I mean, can you google?

That’s a bit of an extreme example. I would start first with the “violent criminals that have committed acts of mass murder” but then stop somewhere short of “everyone that doesn’t agree with me”. LOL

I LOVE the idea of Digital Commons. Sadly it’s really a noosphere’ish concept compared to FB, Goog/Youtube, Twitter.

I’ve already answered this, I think the internet itself should be considered “public commons”, with all the net neutrality protections that involves.

Platforms are privately owned. Public commons are, well, publicly owned. Same reason we don’t sell the Rocky Mountain National Park to Mobile-Exxon :slight_smile:

Alex Jones is not entitled to use, say, the Integral Life platform in order to amplify his voice. But he does have a right to host his own website, create his own social media platform, etc. (unless he breaks the law and is banned by his ISP, of course.)

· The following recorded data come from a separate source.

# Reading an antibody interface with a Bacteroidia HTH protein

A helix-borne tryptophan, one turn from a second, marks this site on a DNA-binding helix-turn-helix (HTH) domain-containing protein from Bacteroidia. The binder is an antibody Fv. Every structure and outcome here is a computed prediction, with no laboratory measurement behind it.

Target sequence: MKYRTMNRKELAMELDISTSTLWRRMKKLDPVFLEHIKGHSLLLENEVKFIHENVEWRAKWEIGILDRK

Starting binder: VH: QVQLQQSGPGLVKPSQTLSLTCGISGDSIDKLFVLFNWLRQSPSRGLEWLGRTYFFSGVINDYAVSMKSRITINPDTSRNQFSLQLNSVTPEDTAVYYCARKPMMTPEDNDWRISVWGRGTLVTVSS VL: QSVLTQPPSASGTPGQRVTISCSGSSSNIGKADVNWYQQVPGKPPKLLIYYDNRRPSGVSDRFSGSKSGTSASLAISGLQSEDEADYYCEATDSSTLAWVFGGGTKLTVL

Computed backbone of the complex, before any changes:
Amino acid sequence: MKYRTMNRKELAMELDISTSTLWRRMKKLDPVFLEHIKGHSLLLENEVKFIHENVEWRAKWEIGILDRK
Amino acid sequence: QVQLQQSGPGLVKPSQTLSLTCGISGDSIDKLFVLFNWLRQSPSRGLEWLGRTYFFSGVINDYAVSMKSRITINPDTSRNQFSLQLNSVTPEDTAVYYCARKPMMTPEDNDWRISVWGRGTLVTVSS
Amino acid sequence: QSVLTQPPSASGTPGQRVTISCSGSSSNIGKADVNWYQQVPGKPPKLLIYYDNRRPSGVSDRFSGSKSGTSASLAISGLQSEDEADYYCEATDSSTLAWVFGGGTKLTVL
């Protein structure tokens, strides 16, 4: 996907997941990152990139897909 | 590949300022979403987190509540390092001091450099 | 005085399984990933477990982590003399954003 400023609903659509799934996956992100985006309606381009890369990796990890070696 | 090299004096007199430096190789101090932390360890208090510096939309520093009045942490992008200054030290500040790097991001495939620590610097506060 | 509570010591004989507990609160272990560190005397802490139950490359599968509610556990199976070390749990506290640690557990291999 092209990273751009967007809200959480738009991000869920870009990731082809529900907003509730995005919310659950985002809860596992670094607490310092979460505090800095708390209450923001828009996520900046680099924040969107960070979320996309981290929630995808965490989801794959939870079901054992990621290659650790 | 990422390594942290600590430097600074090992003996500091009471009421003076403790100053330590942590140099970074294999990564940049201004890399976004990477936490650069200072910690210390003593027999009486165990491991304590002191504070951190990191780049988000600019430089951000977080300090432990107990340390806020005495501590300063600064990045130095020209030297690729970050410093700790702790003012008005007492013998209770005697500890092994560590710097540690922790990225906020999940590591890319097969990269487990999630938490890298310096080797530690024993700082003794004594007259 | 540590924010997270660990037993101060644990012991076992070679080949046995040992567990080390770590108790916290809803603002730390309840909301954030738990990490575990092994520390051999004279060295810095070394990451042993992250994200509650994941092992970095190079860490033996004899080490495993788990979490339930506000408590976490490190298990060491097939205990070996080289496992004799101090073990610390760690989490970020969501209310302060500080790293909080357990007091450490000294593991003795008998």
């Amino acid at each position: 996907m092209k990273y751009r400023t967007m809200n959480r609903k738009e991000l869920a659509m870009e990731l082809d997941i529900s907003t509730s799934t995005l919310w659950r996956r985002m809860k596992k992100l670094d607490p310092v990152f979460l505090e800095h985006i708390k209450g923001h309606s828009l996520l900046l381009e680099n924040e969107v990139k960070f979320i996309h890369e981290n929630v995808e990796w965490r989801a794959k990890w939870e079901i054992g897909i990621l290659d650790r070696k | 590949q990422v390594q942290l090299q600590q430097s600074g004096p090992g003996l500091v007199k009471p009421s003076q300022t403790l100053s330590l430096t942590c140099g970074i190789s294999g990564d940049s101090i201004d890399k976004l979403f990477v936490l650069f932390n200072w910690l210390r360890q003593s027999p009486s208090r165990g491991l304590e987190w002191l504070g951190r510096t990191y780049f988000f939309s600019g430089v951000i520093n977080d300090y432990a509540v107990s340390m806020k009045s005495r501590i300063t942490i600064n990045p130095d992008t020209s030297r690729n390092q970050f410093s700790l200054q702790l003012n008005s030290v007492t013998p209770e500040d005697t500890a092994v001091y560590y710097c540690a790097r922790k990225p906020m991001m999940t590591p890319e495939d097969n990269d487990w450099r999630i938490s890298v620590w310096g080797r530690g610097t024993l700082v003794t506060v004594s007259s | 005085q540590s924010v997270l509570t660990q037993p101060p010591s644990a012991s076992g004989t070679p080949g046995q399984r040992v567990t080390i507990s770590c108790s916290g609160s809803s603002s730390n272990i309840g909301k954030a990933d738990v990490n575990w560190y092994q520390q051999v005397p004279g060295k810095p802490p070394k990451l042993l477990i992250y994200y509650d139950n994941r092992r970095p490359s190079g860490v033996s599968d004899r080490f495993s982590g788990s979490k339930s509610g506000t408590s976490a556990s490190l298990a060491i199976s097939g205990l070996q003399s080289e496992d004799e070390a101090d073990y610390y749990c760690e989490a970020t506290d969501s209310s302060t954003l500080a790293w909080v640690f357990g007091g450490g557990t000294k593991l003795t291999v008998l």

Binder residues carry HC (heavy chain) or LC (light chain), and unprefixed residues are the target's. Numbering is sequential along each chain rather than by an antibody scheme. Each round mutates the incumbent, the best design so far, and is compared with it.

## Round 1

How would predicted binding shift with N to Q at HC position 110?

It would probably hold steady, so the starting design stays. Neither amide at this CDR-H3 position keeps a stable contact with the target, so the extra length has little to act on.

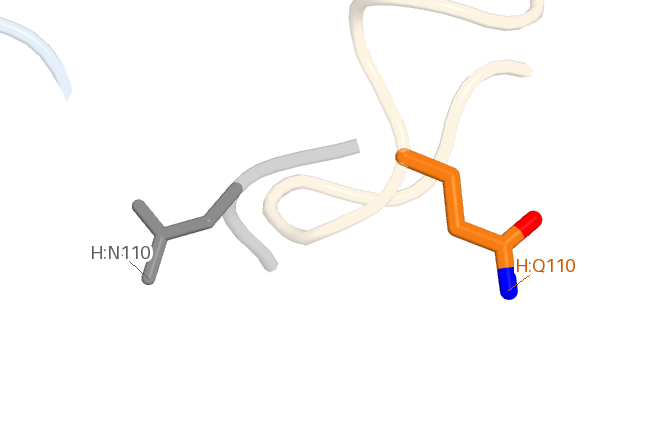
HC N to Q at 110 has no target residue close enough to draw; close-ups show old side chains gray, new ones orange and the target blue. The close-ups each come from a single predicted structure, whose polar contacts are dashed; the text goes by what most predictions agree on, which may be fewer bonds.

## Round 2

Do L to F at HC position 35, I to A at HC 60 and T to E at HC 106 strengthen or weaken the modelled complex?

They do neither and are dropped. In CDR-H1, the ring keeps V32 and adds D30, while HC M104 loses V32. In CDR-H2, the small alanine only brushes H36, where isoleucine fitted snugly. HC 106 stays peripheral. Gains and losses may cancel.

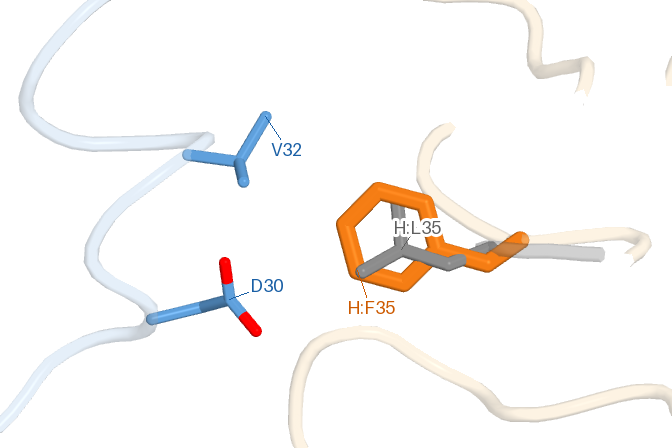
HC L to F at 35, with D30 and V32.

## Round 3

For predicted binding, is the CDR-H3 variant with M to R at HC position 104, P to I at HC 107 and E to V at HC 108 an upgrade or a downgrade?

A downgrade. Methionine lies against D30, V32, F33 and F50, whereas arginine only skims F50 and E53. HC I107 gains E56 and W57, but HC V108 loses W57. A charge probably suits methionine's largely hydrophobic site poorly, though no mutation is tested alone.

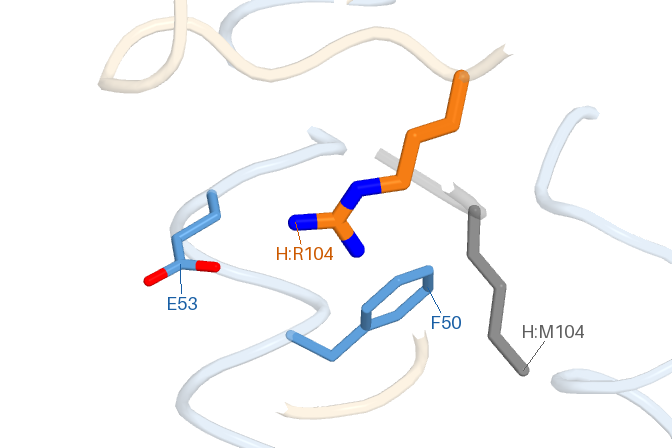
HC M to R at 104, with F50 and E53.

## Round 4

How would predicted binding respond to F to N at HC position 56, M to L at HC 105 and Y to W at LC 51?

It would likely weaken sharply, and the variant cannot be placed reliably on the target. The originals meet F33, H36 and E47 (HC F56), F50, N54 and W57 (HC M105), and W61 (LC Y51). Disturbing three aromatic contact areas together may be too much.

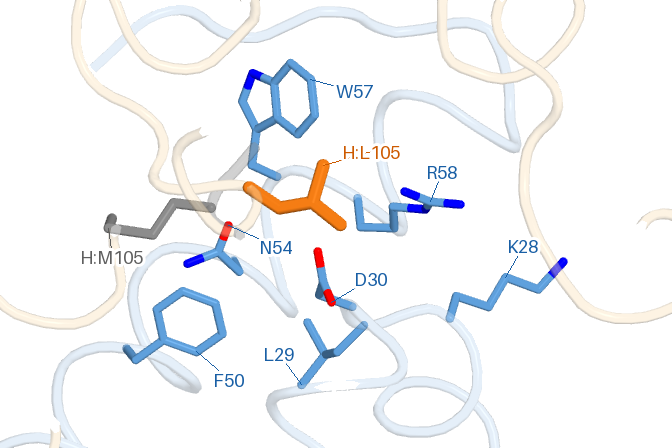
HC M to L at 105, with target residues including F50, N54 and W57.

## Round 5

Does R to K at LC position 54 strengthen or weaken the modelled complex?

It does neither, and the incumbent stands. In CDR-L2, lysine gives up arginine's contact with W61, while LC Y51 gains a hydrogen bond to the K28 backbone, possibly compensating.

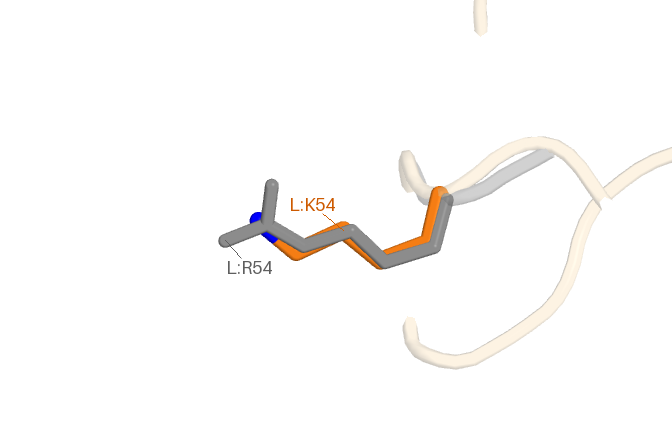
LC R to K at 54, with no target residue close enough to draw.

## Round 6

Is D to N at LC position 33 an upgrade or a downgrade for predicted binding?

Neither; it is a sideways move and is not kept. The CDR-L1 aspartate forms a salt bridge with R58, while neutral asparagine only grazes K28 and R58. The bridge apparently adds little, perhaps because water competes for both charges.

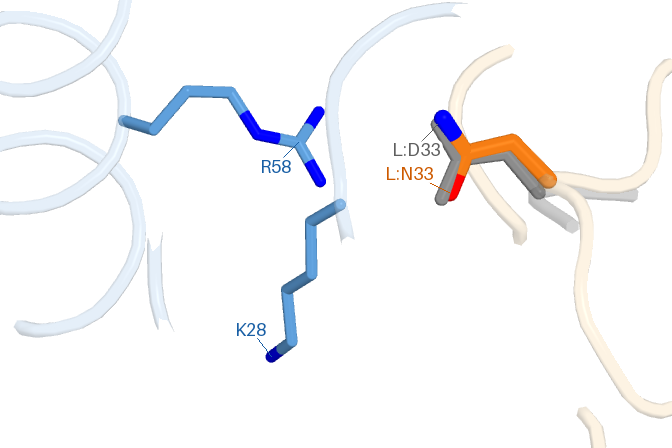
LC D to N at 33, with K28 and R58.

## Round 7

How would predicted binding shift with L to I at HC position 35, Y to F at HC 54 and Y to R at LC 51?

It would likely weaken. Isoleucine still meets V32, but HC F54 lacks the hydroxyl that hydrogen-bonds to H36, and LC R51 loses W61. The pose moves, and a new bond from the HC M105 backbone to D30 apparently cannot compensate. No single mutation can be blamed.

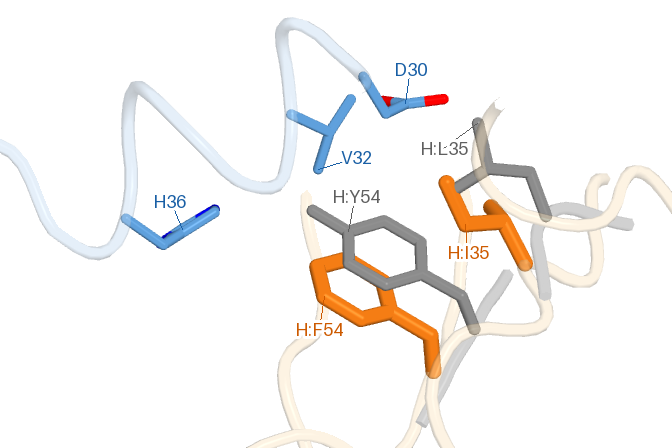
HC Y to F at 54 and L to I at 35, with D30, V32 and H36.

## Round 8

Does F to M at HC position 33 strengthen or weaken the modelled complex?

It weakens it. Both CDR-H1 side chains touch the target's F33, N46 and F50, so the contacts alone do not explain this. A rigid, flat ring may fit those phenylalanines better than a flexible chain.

Really? So you want twitter to investigate people’s lives and determine if they have a criminal record (then later add in if they have had an abortion (which is murder under Christian Law), or if they have ejaculated outside a vagina (which is also against Christian Law).
You want twitter to investigate people and organizations outside of what they actually say on twitter?
lol Trump would have ben banned in 2015 if they did that, lol.